### Excerpted records
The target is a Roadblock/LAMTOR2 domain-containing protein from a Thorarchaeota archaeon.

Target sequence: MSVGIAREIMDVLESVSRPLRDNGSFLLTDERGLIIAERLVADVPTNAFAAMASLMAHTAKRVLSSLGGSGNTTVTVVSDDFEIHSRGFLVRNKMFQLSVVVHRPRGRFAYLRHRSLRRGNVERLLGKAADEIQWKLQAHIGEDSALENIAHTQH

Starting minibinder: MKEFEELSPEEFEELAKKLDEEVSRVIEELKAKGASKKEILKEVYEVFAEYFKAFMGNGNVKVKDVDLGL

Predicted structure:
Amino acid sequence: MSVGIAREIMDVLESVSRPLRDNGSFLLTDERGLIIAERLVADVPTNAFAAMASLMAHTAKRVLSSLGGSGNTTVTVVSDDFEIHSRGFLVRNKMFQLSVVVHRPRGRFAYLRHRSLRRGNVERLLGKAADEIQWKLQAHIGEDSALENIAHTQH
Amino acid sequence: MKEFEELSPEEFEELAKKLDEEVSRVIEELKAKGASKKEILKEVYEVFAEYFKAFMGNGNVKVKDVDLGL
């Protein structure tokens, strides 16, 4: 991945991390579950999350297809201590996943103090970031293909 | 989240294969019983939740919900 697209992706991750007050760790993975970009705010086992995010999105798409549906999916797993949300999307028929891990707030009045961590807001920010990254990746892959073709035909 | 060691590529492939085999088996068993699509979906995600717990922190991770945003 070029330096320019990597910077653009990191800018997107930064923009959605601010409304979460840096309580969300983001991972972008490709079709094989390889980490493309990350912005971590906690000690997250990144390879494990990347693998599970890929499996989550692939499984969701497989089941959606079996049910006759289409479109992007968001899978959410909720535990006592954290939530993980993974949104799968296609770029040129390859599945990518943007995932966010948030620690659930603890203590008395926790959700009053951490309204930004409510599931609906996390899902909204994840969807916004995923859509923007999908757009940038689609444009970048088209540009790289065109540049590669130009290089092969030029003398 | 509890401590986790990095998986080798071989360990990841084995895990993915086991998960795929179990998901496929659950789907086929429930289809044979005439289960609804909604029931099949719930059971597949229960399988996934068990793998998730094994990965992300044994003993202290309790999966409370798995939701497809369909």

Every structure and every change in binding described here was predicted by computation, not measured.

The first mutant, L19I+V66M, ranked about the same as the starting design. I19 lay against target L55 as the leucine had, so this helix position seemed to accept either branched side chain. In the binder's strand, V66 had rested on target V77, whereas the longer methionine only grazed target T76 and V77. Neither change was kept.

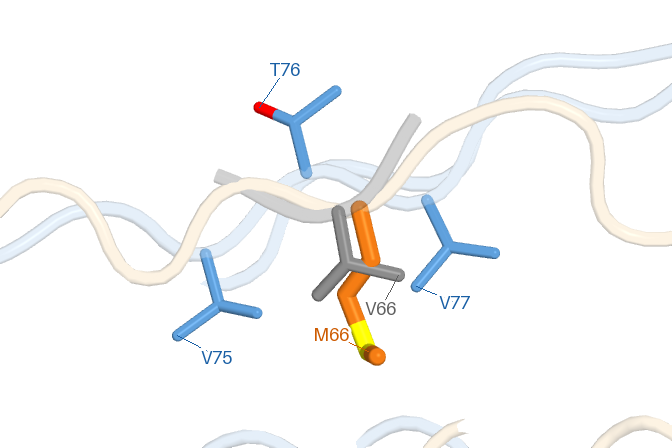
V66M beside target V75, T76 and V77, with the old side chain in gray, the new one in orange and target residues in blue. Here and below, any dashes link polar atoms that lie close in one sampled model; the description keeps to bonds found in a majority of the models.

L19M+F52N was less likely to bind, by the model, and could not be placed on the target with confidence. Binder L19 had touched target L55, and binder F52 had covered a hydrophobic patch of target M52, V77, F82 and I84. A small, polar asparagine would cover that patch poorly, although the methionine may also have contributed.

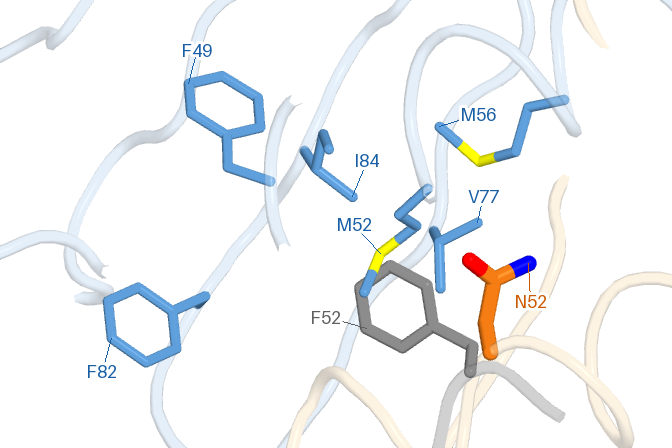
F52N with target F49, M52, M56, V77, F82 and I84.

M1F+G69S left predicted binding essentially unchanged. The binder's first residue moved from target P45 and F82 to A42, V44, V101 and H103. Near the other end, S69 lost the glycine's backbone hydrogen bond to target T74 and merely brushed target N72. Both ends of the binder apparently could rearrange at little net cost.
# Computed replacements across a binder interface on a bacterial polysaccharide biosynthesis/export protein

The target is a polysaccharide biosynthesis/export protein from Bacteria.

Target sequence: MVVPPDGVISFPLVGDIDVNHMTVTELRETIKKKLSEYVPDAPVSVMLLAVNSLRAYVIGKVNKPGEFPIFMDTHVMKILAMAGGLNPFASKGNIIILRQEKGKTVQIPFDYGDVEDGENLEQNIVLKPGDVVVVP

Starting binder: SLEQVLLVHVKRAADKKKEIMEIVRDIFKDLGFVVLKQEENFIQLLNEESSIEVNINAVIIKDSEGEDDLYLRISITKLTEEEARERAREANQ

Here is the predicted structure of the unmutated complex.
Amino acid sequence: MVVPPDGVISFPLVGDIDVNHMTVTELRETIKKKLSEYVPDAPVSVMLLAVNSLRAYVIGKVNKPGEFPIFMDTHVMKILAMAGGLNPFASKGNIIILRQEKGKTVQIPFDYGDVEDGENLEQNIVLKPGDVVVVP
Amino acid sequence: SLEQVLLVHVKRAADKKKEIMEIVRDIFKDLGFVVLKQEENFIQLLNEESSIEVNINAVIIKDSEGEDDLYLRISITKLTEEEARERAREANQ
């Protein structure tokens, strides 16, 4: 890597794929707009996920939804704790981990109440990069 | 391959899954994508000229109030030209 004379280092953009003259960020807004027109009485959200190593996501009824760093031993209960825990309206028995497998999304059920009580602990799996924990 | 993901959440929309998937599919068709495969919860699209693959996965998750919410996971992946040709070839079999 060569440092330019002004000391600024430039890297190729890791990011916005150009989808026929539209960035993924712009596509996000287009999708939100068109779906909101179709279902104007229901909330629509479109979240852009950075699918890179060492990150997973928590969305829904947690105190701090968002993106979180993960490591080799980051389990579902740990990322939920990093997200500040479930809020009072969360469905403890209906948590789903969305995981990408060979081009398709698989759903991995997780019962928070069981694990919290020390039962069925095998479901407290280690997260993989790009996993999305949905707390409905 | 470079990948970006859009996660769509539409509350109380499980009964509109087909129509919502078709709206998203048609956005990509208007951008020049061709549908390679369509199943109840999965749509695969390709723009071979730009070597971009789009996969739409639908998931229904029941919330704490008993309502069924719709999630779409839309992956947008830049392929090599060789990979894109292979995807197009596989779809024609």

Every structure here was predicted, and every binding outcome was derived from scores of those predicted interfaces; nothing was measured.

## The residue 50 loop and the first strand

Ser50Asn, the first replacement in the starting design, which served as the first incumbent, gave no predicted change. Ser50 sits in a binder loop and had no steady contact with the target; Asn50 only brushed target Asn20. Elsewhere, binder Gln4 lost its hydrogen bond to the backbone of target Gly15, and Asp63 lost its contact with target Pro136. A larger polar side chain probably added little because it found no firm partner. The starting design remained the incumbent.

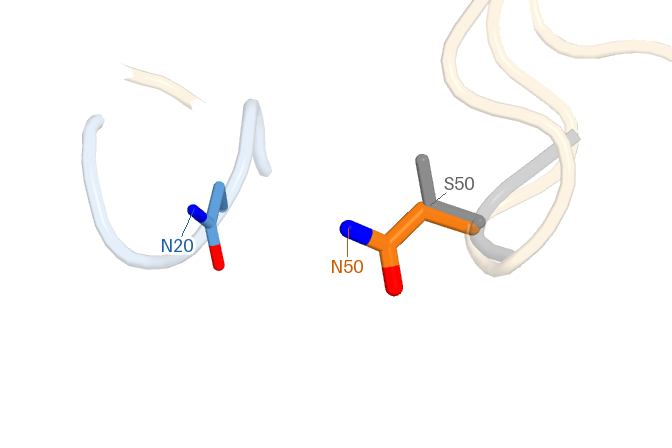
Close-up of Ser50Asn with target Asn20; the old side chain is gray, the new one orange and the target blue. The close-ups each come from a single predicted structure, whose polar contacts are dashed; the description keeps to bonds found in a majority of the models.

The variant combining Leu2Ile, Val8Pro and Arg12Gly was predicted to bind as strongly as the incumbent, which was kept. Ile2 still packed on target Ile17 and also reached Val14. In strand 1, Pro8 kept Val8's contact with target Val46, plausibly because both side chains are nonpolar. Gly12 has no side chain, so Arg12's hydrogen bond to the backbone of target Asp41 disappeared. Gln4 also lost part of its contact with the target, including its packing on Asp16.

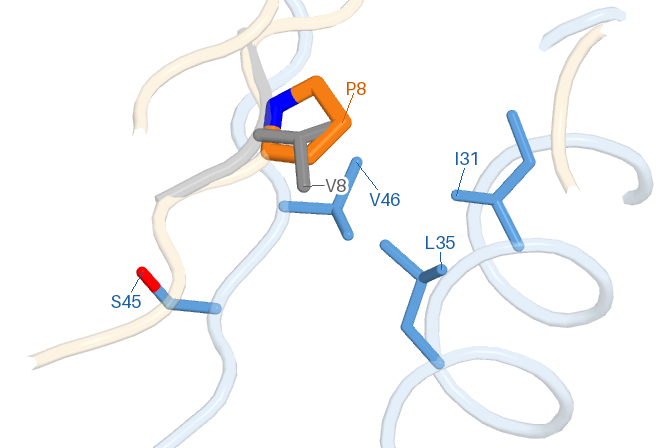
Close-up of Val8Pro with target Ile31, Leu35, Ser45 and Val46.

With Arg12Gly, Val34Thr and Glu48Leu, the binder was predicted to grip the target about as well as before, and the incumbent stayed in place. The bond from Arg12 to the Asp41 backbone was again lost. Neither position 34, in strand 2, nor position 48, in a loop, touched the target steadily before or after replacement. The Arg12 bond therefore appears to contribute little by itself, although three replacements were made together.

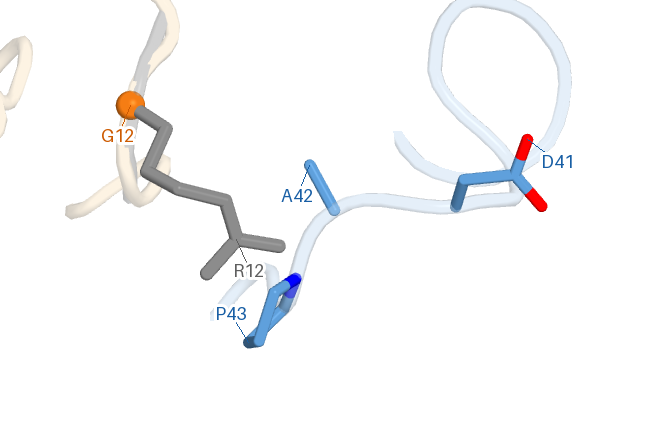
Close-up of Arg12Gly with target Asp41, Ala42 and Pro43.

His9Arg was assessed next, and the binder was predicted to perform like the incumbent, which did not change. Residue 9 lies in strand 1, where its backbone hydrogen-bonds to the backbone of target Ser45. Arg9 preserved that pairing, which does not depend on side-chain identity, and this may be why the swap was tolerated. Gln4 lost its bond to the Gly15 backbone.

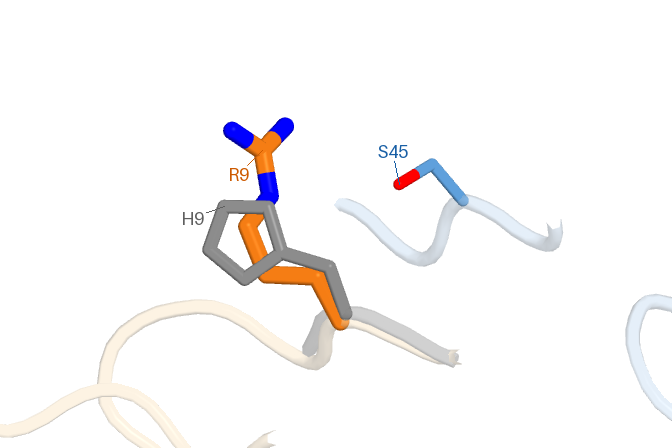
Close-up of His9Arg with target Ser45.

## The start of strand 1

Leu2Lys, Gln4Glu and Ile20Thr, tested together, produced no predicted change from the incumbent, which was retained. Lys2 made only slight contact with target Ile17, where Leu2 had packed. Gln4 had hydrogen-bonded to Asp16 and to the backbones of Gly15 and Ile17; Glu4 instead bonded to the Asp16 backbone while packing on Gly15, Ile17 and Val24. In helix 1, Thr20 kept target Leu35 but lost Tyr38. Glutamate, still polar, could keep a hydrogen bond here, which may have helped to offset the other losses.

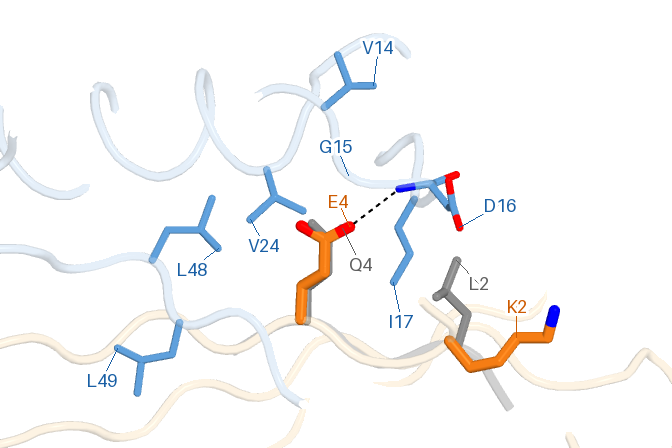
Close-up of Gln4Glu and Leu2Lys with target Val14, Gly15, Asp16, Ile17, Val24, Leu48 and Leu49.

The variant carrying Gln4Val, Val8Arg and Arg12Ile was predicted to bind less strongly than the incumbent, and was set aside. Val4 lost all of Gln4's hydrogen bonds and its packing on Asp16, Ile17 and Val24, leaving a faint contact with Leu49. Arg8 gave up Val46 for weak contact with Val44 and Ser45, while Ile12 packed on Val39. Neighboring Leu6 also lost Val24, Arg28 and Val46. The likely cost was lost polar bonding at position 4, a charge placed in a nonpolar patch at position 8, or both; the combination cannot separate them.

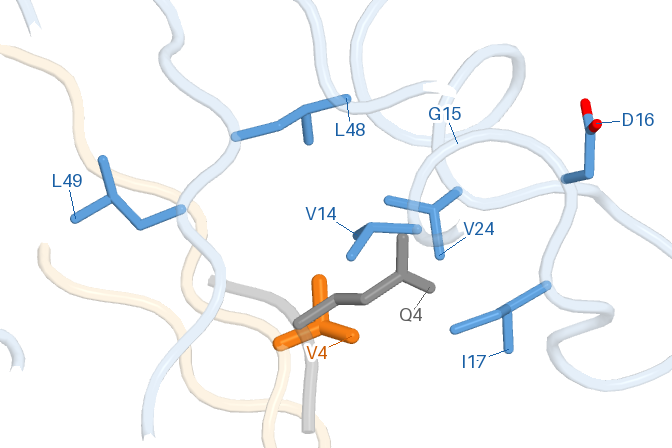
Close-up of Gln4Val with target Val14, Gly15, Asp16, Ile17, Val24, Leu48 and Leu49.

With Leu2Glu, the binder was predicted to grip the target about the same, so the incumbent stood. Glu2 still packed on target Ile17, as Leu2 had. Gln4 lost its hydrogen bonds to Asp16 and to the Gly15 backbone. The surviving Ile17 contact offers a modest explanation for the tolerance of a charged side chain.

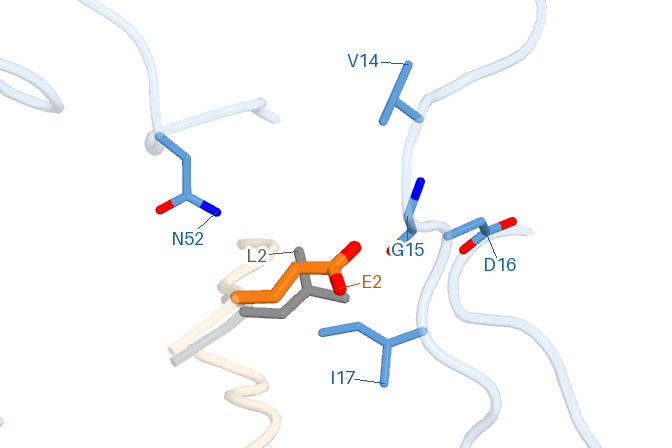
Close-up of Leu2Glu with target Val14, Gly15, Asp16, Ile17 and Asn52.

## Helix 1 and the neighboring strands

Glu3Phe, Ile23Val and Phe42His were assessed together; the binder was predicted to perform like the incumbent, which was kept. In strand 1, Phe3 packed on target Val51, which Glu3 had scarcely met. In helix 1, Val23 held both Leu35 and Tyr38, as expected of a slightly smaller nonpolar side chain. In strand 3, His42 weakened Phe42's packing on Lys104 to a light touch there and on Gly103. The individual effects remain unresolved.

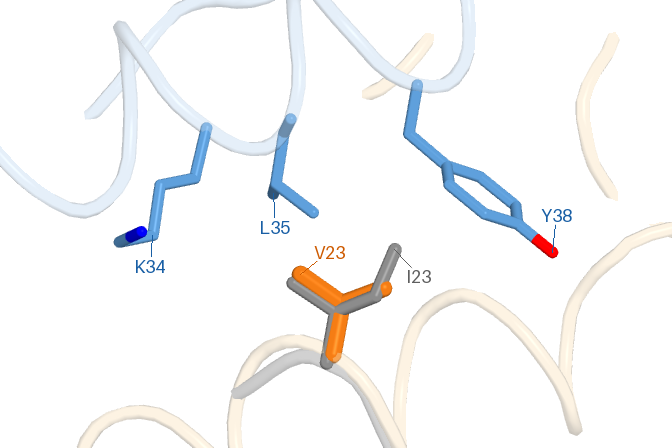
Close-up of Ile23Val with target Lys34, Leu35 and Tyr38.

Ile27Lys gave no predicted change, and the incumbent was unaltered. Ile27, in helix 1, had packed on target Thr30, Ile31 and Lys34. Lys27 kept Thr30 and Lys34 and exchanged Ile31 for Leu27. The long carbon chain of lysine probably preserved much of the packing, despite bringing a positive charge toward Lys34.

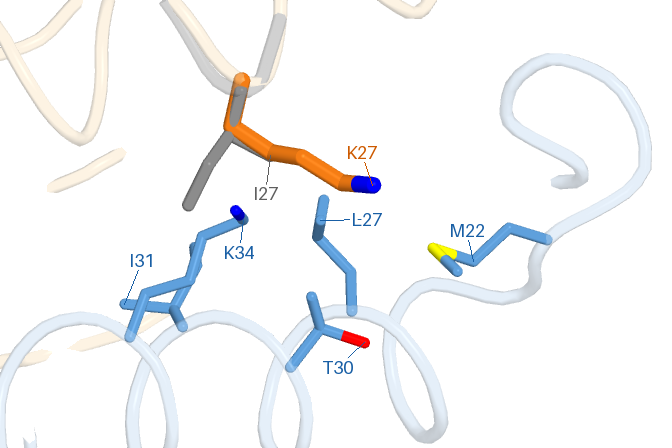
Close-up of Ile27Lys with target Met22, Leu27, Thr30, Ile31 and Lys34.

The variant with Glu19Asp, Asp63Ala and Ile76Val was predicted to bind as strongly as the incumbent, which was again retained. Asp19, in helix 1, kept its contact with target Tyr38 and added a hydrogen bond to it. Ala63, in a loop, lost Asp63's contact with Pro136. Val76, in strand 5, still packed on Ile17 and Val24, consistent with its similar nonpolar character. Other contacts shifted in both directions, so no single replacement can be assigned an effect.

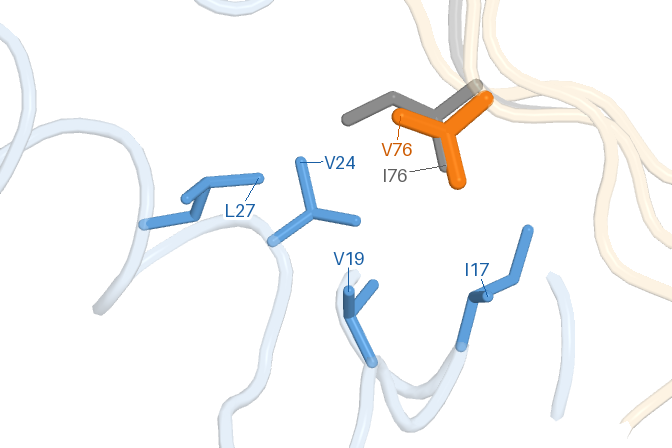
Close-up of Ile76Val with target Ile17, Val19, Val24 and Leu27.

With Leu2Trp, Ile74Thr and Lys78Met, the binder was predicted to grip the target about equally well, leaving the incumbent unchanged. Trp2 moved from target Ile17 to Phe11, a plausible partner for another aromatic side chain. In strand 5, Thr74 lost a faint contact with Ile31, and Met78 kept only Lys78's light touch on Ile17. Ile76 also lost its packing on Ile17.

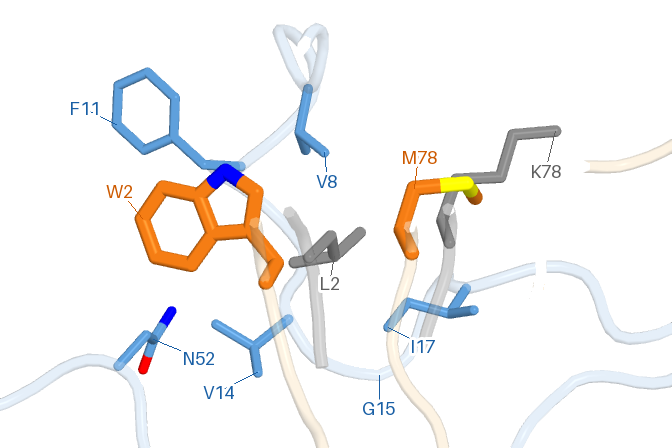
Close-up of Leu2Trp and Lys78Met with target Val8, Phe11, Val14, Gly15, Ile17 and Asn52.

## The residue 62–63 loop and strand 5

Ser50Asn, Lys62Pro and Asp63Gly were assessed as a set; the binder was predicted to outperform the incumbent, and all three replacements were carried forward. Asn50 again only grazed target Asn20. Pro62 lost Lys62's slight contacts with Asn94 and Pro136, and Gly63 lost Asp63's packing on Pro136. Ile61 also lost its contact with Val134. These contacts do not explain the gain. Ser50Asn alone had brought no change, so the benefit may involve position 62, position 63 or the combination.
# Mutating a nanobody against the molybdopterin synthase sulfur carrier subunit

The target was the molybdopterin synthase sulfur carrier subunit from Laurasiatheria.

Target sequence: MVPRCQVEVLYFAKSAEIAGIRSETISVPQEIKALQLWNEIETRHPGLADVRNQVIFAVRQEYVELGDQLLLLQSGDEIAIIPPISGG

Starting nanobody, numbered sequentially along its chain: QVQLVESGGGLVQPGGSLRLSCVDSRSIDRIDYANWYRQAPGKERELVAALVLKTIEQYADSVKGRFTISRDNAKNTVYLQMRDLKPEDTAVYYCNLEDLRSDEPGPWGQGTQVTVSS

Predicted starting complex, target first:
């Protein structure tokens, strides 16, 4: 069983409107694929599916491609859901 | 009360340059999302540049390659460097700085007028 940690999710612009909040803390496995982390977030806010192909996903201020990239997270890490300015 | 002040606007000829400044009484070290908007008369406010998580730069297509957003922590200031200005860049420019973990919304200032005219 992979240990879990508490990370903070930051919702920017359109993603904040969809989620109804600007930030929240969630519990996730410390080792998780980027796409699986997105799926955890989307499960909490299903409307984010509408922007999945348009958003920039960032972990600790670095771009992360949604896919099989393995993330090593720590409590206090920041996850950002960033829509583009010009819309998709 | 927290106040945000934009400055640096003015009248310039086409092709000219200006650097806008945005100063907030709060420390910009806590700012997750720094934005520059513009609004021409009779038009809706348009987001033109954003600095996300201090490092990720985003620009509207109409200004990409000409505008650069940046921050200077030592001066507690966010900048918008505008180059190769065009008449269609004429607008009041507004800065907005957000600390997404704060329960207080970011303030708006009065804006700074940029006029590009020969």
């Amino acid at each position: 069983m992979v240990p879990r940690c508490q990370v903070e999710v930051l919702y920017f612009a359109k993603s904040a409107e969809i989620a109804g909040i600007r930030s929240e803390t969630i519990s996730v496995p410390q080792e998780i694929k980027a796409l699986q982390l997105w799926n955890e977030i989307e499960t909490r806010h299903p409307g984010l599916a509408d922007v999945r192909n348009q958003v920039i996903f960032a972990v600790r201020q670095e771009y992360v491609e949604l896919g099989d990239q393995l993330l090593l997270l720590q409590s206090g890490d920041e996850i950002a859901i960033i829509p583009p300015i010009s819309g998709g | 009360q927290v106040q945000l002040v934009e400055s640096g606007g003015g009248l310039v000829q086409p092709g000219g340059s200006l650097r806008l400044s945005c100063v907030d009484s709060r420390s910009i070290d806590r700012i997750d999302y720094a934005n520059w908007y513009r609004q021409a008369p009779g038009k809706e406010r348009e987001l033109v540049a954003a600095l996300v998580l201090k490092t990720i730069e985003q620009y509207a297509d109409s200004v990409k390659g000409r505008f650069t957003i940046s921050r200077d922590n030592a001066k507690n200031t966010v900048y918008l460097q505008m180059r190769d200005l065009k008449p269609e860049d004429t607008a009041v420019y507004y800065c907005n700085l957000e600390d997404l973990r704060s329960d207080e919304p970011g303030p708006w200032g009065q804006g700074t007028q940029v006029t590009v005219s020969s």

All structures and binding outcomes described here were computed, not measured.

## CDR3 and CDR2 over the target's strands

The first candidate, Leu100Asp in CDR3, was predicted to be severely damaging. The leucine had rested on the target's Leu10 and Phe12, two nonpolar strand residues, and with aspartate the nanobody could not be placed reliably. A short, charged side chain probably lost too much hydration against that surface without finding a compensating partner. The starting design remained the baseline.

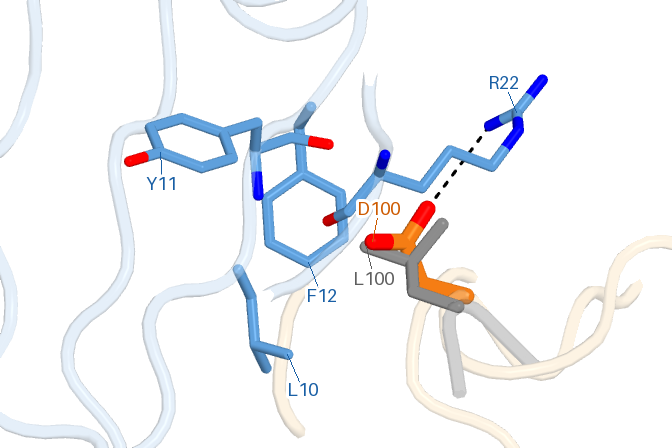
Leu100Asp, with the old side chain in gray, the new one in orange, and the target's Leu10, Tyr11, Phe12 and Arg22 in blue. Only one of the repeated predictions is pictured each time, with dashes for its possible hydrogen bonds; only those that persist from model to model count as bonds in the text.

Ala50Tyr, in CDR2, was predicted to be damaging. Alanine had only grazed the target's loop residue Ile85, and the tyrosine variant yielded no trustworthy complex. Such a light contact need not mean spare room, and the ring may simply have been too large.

### Exercise objective
In the listing above, find the line containing "Close-up of Val8Pro" and the line containing "Close-up of Gln4Glu", then output those two lines and everything between them exactly as written, without the images.

### Written answer
Close-up of Val8Pro with target Ile31, Leu35, Ser45 and Val46.

With Arg12Gly, Val34Thr and Glu48Leu, the binder was predicted to grip the target about as well as before, and the incumbent stayed in place. The bond from Arg12 to the Asp41 backbone was again lost. Neither position 34, in strand 2, nor position 48, in a loop, touched the target steadily before or after replacement. The Arg12 bond therefore appears to contribute little by itself, although three replacements were made together.

Close-up of Arg12Gly with target Asp41, Ala42 and Pro43.

His9Arg was assessed next, and the binder was predicted to perform like the incumbent, which did not change. Residue 9 lies in strand 1, where its backbone hydrogen-bonds to the backbone of target Ser45. Arg9 preserved that pairing, which does not depend on side-chain identity, and this may be why the swap was tolerated. Gln4 lost its bond to the Gly15 backbone.

Close-up of His9Arg with target Ser45.

## The start of strand 1

Leu2Lys, Gln4Glu and Ile20Thr, tested together, produced no predicted change from the incumbent, which was retained. Lys2 made only slight contact with target Ile17, where Leu2 had packed. Gln4 had hydrogen-bonded to Asp16 and to the backbones of Gly15 and Ile17; Glu4 instead bonded to the Asp16 backbone while packing on Gly15, Ile17 and Val24. In helix 1, Thr20 kept target Leu35 but lost Tyr38. Glutamate, still polar, could keep a hydrogen bond here, which may have helped to offset the other losses.

Close-up of Gln4Glu and Leu2Lys with target Val14, Gly15, Asp16, Ile17, Val24, Leu48 and Leu49.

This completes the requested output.